• TASK: Each line in the material below, starting at the one that contains "## Round 3: Asp108Ser" and ending at the one that contains "Asp33 in CDR1", should be repeated exactly; the pictures should not.

• SOURCE DATA:

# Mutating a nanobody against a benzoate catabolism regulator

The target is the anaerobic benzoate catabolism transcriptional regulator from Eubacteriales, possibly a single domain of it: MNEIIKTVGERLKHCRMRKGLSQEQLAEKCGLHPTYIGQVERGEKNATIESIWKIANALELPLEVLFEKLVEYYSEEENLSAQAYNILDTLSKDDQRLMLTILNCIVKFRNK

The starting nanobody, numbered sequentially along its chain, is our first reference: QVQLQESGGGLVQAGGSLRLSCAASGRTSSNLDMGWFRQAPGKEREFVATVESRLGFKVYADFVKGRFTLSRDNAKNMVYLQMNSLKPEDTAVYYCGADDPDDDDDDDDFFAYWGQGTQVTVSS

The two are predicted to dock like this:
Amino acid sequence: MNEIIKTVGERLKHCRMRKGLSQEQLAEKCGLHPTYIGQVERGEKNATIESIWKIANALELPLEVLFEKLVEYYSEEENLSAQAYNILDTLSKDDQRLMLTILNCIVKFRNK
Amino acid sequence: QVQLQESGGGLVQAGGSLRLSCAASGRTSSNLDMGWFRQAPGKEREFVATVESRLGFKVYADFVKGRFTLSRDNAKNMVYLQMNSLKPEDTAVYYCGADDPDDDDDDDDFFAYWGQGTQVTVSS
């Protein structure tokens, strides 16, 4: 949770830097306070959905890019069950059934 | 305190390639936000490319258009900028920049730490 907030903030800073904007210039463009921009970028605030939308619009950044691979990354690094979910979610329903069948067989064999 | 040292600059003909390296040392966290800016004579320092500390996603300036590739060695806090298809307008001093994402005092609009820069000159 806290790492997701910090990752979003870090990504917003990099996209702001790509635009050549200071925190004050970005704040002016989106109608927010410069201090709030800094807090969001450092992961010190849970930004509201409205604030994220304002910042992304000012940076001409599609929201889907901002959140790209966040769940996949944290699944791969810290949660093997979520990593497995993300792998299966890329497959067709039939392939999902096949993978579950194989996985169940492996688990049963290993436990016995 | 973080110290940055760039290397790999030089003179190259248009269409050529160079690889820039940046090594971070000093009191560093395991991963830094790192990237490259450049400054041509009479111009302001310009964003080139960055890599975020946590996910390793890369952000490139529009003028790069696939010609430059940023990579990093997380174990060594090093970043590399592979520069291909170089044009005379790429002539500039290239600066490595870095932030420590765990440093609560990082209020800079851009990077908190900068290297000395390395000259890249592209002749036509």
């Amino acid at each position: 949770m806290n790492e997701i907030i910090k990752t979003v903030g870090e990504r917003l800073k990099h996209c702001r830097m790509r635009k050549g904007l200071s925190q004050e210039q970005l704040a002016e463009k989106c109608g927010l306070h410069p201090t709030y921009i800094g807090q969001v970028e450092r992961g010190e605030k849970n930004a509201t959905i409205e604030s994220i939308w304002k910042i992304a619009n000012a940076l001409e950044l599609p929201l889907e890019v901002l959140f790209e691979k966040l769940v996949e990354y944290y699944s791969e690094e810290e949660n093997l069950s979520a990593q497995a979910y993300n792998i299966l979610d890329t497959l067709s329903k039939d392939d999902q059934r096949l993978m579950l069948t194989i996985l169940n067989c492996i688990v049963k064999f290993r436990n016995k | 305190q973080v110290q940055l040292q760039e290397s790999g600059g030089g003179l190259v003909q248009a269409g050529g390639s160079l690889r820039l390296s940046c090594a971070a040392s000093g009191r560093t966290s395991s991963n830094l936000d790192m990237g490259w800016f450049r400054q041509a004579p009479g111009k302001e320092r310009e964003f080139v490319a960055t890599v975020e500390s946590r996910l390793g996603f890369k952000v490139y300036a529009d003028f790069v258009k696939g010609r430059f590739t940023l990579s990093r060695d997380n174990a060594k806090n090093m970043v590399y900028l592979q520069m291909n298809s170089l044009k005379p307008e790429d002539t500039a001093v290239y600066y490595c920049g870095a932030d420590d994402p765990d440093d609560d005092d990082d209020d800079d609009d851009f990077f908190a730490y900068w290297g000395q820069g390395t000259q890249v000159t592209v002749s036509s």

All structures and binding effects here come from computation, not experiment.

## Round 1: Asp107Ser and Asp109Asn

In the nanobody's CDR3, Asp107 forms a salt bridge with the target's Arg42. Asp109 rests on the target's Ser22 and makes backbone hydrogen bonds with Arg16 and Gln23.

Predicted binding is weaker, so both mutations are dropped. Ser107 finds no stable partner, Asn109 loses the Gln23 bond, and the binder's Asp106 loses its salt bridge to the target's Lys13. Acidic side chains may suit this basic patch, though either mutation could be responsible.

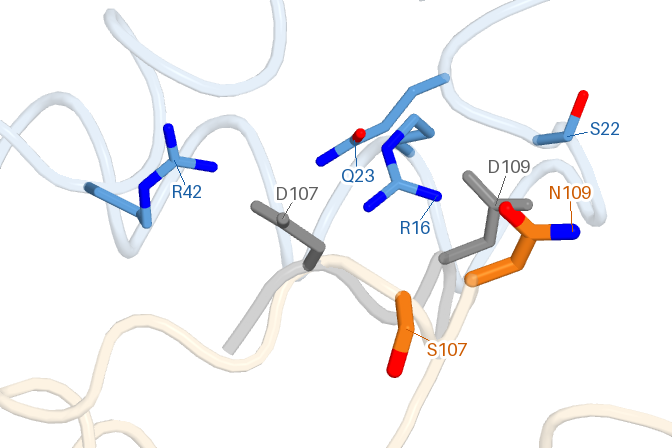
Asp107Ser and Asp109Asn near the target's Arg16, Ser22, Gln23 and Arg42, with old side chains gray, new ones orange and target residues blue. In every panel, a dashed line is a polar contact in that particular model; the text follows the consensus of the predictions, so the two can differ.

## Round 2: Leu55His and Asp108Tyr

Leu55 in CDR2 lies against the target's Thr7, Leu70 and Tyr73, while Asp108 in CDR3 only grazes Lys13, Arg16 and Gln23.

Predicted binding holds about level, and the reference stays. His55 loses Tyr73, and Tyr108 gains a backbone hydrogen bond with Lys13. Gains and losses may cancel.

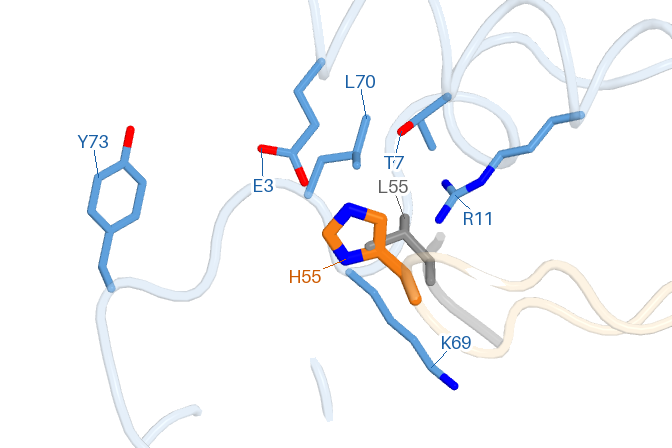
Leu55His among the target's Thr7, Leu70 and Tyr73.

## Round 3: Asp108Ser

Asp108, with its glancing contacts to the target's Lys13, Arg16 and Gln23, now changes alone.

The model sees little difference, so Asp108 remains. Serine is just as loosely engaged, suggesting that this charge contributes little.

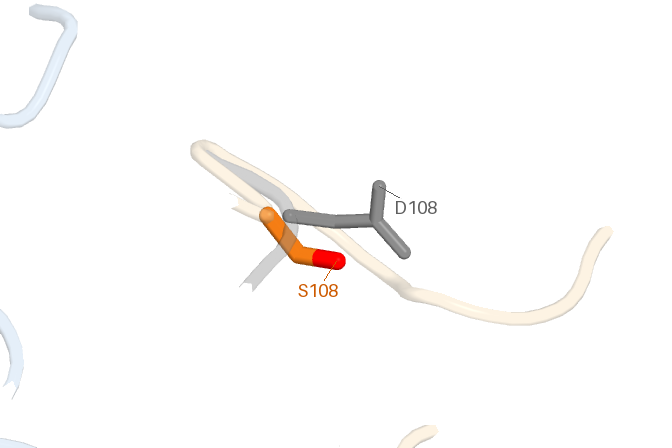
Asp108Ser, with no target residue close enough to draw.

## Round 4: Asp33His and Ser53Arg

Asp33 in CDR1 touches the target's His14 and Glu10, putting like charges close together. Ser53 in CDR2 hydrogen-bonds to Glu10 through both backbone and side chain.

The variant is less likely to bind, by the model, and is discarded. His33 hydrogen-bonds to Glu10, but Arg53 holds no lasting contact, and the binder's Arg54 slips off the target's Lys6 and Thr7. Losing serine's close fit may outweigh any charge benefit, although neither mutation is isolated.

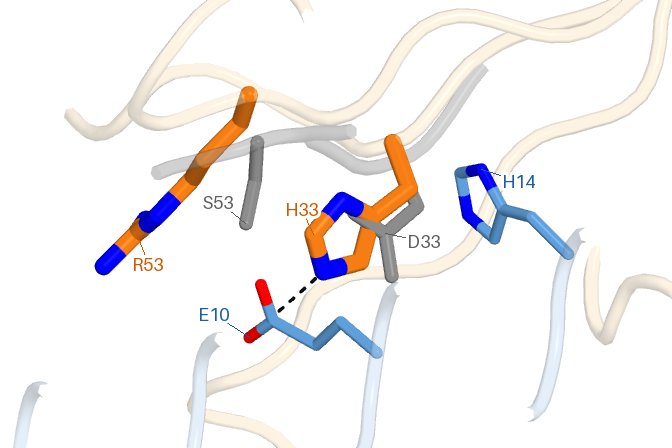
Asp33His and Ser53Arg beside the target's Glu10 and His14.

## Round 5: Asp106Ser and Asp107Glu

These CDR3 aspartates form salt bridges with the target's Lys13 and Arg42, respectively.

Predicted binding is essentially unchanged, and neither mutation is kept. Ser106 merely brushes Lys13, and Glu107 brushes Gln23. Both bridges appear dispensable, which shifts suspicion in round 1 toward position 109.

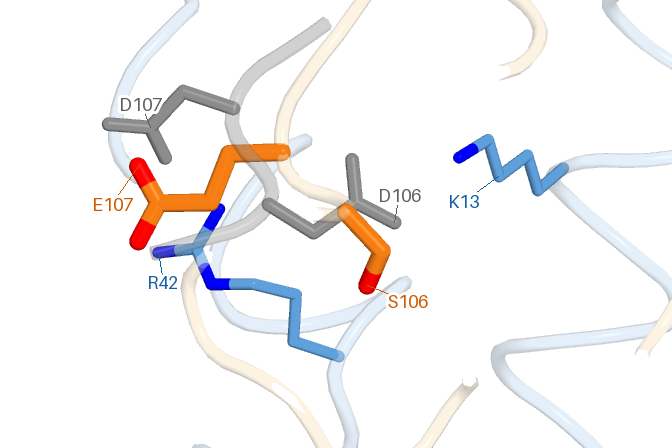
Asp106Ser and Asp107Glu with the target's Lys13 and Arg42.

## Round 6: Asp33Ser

• YOUR RESPONSE:
## Round 3: Asp108Ser

Asp108, with its glancing contacts to the target's Lys13, Arg16 and Gln23, now changes alone.

The model sees little difference, so Asp108 remains. Serine is just as loosely engaged, suggesting that this charge contributes little.

Asp108Ser, with no target residue close enough to draw.

## Round 4: Asp33His and Ser53Arg

Asp33 in CDR1 touches the target's His14 and Glu10, putting like charges close together. Ser53 in CDR2 hydrogen-bonds to Glu10 through both backbone and side chain.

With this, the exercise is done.